Несколько раз немецкая пехота при поддержке танков пыталась прорвать полосу обороны нашего изрядно потрепанного в прошлых боях батальона. Особенно настойчиво фашисты рвались на участок роты лейтенанта Карева, видимо, рассмотрев, что она стоит на стыке между участками обороны. В общем, разворачивался бой как бой. И только на следующий день от замполита третьей роты, младшего лейтенанта Мележенкова мне удалось узнать о некоторых подробностях визита работников армейской газеты.
В один из моментов из строя выбыло сразу два пулеметчика. Минуты были критическими, ждать перегруппировки огневых средств было некогда. В это время один из сотрудников армейской газеты, высокий такой, худощавый, быстро лег за пулемет, а его товарищ сноровисто принялся набивать пулеметные диски патронами. Стреляли газетчики расчетливо. Когда контратаки немцев были отбиты на всем участке батальона, журналисты помогли отнести раненых в укрытия, сделали пометки в своих блокнотах и только после этого поздним вечером ушли из расположения 3-й роты. Солдаты проводили их по-дружески, как равных.
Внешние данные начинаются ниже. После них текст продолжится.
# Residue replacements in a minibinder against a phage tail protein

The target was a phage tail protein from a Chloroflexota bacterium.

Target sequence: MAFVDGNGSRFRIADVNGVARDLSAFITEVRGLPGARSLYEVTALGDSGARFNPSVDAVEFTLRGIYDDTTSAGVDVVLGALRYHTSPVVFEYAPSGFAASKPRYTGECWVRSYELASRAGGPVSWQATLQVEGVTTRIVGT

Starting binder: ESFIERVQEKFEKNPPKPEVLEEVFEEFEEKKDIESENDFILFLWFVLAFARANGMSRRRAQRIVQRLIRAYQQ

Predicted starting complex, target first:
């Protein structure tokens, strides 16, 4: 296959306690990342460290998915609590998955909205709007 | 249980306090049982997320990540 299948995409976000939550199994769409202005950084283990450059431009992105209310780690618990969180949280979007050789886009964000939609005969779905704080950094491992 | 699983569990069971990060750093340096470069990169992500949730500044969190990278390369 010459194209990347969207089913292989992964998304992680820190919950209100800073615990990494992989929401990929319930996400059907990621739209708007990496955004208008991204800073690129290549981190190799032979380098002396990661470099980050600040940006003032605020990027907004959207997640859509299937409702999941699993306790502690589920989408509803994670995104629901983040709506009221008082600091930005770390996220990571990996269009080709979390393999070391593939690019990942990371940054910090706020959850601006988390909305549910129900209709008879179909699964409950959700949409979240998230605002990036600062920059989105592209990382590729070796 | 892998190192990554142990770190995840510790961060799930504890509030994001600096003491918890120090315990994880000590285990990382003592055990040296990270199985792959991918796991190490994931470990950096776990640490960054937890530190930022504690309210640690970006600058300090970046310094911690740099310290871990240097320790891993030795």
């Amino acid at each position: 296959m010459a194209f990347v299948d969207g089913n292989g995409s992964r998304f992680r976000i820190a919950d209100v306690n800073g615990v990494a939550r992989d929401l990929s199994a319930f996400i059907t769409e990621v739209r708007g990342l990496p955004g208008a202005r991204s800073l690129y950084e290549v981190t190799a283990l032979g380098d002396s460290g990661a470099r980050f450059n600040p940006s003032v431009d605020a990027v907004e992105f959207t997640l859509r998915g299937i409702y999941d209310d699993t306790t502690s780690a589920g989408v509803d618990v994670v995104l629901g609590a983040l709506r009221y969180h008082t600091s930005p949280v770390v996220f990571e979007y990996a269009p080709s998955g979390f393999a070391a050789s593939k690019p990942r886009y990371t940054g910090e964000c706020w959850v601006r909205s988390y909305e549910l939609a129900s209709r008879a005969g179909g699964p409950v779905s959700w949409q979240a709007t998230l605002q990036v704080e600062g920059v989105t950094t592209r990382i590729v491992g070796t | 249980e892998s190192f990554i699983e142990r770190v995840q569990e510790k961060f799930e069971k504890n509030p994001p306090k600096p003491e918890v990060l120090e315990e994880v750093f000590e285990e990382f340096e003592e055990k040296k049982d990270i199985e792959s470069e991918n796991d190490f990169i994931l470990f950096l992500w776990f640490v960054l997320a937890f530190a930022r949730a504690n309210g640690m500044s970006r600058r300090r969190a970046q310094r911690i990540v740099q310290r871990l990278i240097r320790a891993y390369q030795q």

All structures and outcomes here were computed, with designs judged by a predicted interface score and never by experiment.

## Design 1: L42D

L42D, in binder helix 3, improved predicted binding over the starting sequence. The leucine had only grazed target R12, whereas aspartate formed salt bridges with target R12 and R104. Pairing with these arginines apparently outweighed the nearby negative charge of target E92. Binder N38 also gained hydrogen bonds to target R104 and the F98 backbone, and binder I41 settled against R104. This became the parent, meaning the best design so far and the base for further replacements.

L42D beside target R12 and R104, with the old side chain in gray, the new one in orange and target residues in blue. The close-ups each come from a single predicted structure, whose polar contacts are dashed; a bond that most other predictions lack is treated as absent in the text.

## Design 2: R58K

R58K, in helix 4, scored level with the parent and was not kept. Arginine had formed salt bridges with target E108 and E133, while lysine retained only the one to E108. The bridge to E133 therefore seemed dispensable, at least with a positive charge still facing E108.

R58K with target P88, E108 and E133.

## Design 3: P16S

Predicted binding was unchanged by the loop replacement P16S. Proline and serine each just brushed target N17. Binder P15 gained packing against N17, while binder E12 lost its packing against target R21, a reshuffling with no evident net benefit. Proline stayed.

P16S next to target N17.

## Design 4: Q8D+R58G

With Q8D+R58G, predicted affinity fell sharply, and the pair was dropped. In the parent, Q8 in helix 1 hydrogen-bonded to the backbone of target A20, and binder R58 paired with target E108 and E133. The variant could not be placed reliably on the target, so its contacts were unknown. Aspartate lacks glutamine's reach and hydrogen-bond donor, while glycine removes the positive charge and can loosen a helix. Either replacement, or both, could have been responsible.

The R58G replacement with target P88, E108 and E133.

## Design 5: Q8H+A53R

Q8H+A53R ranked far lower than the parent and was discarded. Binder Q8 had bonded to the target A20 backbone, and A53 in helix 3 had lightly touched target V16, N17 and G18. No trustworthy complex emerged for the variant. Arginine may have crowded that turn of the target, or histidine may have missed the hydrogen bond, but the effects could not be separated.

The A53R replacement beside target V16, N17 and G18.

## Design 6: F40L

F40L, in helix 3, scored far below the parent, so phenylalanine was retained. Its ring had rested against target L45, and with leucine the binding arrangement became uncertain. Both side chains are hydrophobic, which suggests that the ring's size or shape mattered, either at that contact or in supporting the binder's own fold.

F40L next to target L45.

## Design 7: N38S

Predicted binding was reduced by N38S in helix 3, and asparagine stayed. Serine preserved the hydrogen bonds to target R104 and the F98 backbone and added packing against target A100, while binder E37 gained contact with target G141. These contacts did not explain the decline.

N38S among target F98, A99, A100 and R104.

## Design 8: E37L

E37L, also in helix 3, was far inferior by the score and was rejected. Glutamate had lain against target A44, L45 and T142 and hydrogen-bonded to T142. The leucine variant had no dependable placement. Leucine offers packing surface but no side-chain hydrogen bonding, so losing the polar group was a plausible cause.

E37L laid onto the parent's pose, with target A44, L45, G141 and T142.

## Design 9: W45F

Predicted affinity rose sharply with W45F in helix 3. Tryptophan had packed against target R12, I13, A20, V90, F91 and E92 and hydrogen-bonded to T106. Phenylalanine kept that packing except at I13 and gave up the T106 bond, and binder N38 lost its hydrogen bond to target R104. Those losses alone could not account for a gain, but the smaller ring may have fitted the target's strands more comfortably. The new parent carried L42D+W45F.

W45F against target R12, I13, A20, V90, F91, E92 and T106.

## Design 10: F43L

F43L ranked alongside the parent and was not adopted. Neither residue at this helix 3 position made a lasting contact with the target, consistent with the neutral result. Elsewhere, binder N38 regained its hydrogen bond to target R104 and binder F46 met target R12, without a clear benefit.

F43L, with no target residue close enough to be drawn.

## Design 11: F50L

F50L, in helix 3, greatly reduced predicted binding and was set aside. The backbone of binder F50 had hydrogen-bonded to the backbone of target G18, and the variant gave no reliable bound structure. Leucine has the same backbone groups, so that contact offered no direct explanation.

Потом я узнал, что первым номером за ручной пулемет лег заместитель редактора армейской газеты «В атаку!» молодой поэт Марк Гроссман, стихи которого так часто печатались в нашей газете.
В творчестве теперь уже известного писателя Южного Урала Марка Соломоновича Гроссмана тема войны — одна из ведущих, он находит задушевные слова о тех, кто добывал победу в боях, о тех, кто заплатил за нее своей жизнью. На груди гвардейца-журналиста и писателя рядом с другими боевыми и трудовыми наградами выделяются две медали «За отвагу». Уж я-то знаю, что такие награды давались непросто, особенно журналистам».
Может быть, вам даст некоторое представление о нечеловеческой надсаде этого сражения подвиг комсомольца Ильи Макаровича Каплунова. Обороняя свою позицию близ Мышковы, бронебойщик Каплунов выстрелами в упор уничтожил пять немецких танков. Но и гвардейцу перебило руку и ногу. Даже в таком ужасном положении Илья не вышел из боя. Мне рассказывали, что он зажег еще четыре машины. Когда же на окопы напал десятый танк, Каплунов выхватил из ниши гранату и бросился с ней под гусеницы.
Бронебойщику посмертно присвоено звание Героя Советского Союза.
Я знал Каплунова. Это был парень с открытым приятным лицом. Из-за расстегнутого ворота гимнастерки виднелась матросская тельняшка, — в Гвардейской армии было немало моряков.
На нашем фронте огромной славой пользовался ансамбль песни и пляски, которым руководил композитор Модест Ефимович Табачников, автор знаменитой песни «Давай закурим!» и многих других известных произведений. Табачников был мой товарищ, и мы решили с ним достойно сказать о подвиге бронебойщика. Это случилось не сразу, а позже, когда удалось отдышаться от многодневных беспощадных боев.